Record excerpts below:

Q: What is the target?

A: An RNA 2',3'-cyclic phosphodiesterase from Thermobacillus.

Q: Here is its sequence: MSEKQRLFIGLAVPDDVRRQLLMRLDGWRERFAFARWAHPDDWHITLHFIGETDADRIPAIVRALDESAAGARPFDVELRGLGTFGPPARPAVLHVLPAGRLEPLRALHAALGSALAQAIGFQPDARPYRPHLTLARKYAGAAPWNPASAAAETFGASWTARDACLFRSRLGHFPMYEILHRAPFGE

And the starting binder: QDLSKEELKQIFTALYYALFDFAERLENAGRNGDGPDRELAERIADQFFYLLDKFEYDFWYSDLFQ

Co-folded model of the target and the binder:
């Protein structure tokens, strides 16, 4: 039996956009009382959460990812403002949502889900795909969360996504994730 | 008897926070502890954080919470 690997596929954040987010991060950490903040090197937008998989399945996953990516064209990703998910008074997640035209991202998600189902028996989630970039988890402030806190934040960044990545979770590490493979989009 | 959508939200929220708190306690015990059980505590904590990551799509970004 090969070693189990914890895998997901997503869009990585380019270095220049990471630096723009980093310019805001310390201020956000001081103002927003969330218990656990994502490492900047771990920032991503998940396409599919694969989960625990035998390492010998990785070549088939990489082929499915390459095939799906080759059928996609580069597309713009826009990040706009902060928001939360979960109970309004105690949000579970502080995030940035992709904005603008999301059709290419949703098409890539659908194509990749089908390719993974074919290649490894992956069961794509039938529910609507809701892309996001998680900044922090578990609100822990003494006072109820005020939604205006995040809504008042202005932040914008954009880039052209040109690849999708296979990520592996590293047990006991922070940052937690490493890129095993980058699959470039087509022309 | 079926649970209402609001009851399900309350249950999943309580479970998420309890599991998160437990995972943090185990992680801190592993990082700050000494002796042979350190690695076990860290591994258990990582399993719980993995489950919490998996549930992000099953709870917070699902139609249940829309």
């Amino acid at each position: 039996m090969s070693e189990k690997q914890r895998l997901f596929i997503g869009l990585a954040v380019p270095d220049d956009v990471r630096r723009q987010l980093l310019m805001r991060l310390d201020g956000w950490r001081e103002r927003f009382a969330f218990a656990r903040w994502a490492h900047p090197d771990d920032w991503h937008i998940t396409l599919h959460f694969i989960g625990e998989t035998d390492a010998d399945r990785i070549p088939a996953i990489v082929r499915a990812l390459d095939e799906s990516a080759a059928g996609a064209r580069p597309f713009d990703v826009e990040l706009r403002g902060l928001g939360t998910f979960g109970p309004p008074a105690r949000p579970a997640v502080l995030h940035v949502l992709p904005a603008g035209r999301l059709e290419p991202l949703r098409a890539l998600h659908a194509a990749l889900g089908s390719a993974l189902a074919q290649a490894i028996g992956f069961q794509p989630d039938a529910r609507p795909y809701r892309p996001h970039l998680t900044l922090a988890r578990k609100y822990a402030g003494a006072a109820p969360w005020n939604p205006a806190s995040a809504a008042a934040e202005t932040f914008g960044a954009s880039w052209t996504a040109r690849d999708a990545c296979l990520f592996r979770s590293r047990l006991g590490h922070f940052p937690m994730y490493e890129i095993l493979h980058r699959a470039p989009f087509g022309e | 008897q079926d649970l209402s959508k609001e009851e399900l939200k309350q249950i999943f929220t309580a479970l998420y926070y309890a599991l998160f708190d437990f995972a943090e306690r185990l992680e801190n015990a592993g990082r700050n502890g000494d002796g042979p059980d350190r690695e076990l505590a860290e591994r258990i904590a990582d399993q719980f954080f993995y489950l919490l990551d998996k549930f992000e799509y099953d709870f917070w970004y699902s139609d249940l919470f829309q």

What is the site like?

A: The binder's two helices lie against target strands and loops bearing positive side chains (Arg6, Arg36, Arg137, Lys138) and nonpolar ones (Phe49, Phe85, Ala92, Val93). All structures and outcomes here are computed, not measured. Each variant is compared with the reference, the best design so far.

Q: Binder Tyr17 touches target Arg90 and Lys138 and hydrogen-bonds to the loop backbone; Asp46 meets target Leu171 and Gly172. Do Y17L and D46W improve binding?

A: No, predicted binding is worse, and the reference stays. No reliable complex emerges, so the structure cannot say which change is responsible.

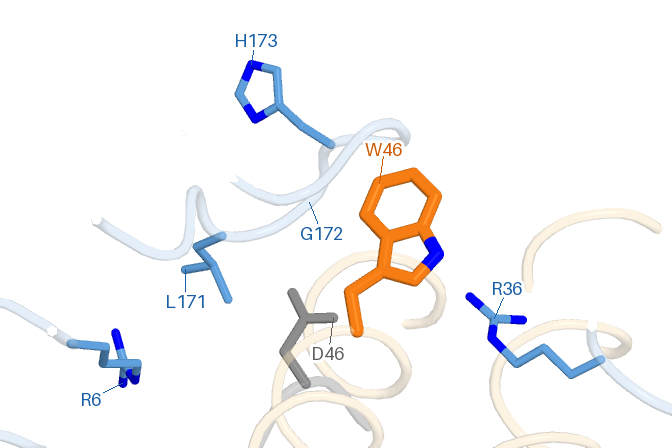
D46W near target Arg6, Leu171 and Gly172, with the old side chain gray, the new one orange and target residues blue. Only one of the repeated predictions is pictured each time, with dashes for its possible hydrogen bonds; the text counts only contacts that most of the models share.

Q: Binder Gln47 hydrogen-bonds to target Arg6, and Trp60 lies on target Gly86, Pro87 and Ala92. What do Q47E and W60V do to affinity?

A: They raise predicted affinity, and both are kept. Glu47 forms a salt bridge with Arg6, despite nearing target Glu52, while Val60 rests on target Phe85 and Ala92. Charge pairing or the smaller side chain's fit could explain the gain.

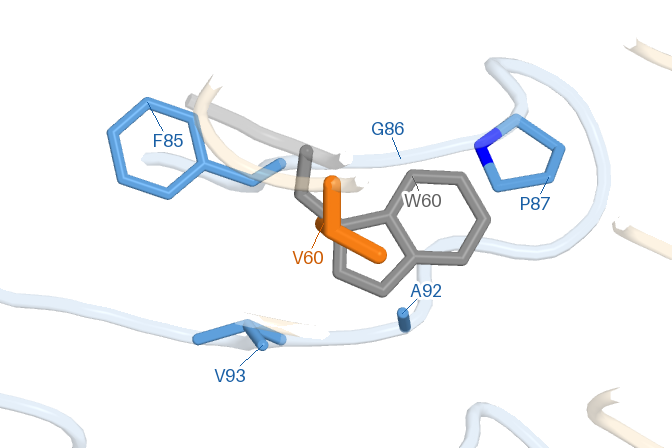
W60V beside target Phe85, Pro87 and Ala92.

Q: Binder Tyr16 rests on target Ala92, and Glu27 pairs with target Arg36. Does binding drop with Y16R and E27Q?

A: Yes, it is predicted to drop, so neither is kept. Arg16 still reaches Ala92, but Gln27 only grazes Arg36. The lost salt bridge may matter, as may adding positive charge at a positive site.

End of Record excerpts.
Record excerpts below:

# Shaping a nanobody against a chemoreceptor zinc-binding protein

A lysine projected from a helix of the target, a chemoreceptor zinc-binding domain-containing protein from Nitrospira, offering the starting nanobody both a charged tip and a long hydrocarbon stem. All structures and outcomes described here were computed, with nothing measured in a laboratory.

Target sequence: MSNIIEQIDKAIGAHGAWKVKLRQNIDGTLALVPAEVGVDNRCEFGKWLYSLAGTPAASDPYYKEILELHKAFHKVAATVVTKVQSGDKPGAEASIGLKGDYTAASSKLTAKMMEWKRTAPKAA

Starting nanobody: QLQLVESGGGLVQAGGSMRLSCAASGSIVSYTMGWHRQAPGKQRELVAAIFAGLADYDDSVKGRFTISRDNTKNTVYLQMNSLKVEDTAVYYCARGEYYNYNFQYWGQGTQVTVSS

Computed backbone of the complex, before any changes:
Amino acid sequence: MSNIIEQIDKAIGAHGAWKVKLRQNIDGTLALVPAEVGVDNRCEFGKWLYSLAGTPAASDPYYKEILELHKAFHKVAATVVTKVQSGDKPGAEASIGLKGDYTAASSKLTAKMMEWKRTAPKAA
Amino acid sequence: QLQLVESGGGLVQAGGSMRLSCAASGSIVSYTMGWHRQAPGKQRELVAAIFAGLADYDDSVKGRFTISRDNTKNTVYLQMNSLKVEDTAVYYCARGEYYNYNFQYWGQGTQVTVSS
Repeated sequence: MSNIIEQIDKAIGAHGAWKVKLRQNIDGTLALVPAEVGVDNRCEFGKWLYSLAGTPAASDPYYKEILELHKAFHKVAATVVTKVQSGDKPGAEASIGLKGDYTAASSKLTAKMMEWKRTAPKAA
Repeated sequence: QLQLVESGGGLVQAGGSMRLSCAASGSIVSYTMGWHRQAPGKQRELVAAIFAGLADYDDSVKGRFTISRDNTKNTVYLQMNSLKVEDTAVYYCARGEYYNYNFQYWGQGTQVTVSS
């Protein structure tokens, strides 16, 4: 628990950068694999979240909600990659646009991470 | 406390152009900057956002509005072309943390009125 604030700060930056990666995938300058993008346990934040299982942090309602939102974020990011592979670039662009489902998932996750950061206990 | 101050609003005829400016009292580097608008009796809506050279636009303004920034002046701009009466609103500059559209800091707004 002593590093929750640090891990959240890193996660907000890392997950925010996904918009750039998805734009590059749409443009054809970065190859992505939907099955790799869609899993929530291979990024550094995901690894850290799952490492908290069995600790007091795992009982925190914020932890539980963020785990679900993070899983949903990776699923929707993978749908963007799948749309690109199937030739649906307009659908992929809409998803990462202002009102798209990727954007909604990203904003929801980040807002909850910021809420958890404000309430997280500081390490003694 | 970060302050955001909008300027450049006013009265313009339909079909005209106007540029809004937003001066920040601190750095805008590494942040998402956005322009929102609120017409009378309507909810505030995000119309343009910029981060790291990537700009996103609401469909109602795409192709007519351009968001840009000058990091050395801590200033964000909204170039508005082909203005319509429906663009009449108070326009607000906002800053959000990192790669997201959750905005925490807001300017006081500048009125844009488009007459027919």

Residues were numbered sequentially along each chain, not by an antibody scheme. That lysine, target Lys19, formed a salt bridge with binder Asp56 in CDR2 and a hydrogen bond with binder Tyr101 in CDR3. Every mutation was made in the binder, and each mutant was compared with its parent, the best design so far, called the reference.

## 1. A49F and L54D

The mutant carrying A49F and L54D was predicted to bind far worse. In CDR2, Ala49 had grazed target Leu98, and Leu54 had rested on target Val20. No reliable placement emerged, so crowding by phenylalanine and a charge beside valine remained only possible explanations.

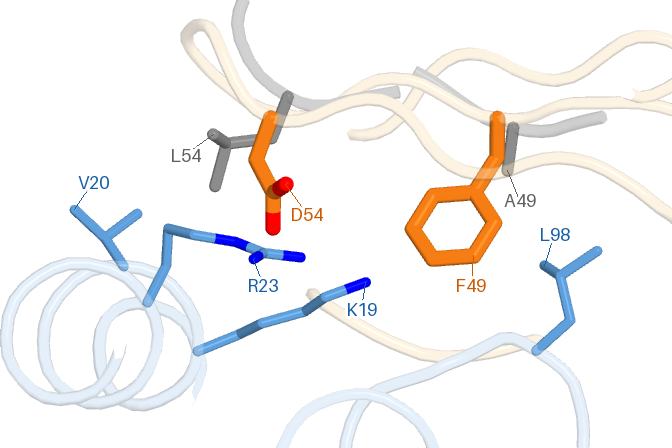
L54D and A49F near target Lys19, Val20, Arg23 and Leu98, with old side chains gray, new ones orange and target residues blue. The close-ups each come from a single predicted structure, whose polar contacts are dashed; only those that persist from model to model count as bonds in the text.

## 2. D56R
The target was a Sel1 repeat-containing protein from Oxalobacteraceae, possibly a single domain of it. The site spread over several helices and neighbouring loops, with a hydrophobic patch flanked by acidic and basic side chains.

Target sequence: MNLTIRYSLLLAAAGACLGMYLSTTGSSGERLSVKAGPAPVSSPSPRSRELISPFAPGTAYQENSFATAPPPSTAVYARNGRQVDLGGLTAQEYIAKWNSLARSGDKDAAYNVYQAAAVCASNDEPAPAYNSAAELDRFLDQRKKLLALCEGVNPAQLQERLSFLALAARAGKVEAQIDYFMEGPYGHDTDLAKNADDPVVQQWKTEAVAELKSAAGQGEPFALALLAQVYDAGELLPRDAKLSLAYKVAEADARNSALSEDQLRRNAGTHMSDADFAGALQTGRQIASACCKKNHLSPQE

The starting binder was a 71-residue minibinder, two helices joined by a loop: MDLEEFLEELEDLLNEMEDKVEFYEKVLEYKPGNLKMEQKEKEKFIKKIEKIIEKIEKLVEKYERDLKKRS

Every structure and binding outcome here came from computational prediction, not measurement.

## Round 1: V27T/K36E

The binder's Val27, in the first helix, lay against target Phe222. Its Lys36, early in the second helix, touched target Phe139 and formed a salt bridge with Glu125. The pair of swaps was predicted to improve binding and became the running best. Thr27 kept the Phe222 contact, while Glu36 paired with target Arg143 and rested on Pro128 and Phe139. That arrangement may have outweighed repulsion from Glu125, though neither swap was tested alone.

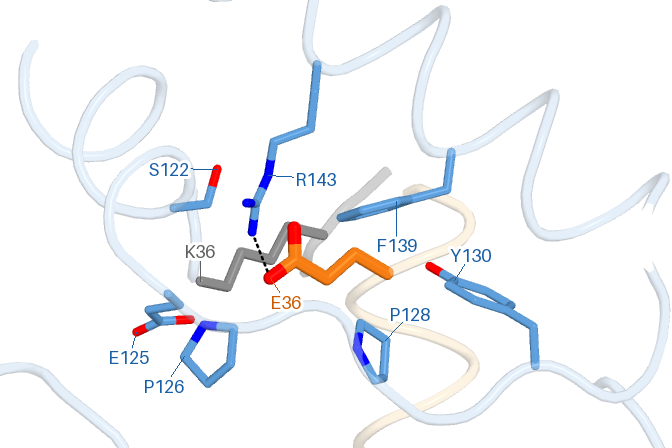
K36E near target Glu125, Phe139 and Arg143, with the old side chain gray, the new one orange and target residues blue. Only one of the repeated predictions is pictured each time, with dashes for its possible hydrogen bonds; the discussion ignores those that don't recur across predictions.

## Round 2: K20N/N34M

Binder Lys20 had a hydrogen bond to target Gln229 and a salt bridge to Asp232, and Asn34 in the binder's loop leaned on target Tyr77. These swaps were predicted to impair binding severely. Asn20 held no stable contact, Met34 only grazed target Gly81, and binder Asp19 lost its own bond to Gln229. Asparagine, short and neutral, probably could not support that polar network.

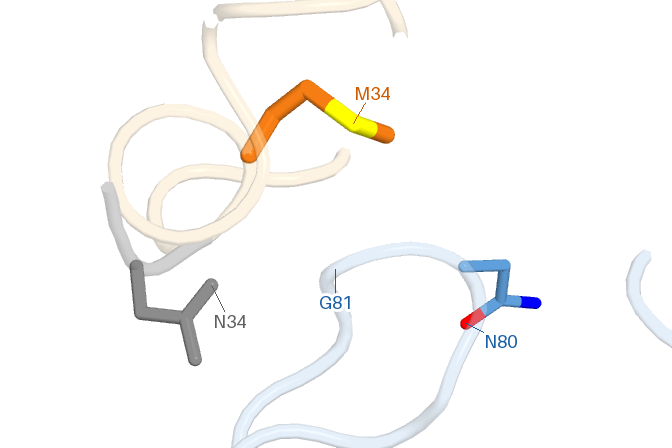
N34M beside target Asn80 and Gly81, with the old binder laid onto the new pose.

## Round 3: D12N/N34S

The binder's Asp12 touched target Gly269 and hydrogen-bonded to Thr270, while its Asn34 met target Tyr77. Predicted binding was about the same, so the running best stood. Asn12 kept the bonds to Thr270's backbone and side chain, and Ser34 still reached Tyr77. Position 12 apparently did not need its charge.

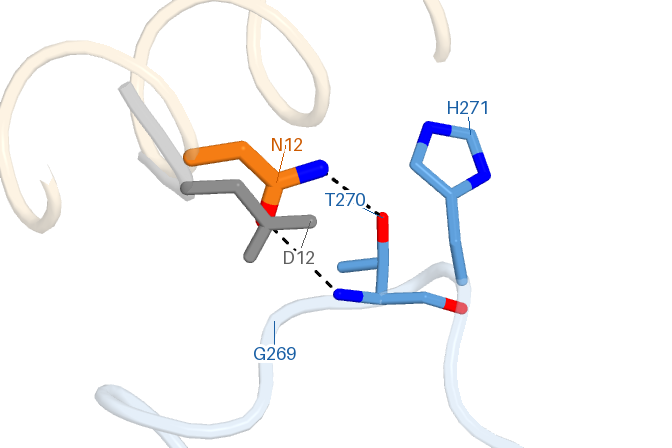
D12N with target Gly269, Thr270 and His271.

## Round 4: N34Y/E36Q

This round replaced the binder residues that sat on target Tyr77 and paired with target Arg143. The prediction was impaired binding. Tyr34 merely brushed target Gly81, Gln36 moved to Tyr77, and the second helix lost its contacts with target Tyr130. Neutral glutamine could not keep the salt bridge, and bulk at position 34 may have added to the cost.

End of Record excerpts.

**Task goal**
Only the lines above starting at the one containing "Q: What is the target?" and ending at the one containing "And the starting", both included, are to be returned, exactly as they read.

**Task response**
Q: What is the target?

A: An RNA 2',3'-cyclic phosphodiesterase from Thermobacillus.

Q: Here is its sequence: MSEKQRLFIGLAVPDDVRRQLLMRLDGWRERFAFARWAHPDDWHITLHFIGETDADRIPAIVRALDESAAGARPFDVELRGLGTFGPPARPAVLHVLPAGRLEPLRALHAALGSALAQAIGFQPDARPYRPHLTLARKYAGAAPWNPASAAAETFGASWTARDACLFRSRLGHFPMYEILHRAPFGE

And the starting binder: QDLSKEELKQIFTALYYALFDFAERLENAGRNGDGPDRELAERIADQFFYLLDKFEYDFWYSDLFQ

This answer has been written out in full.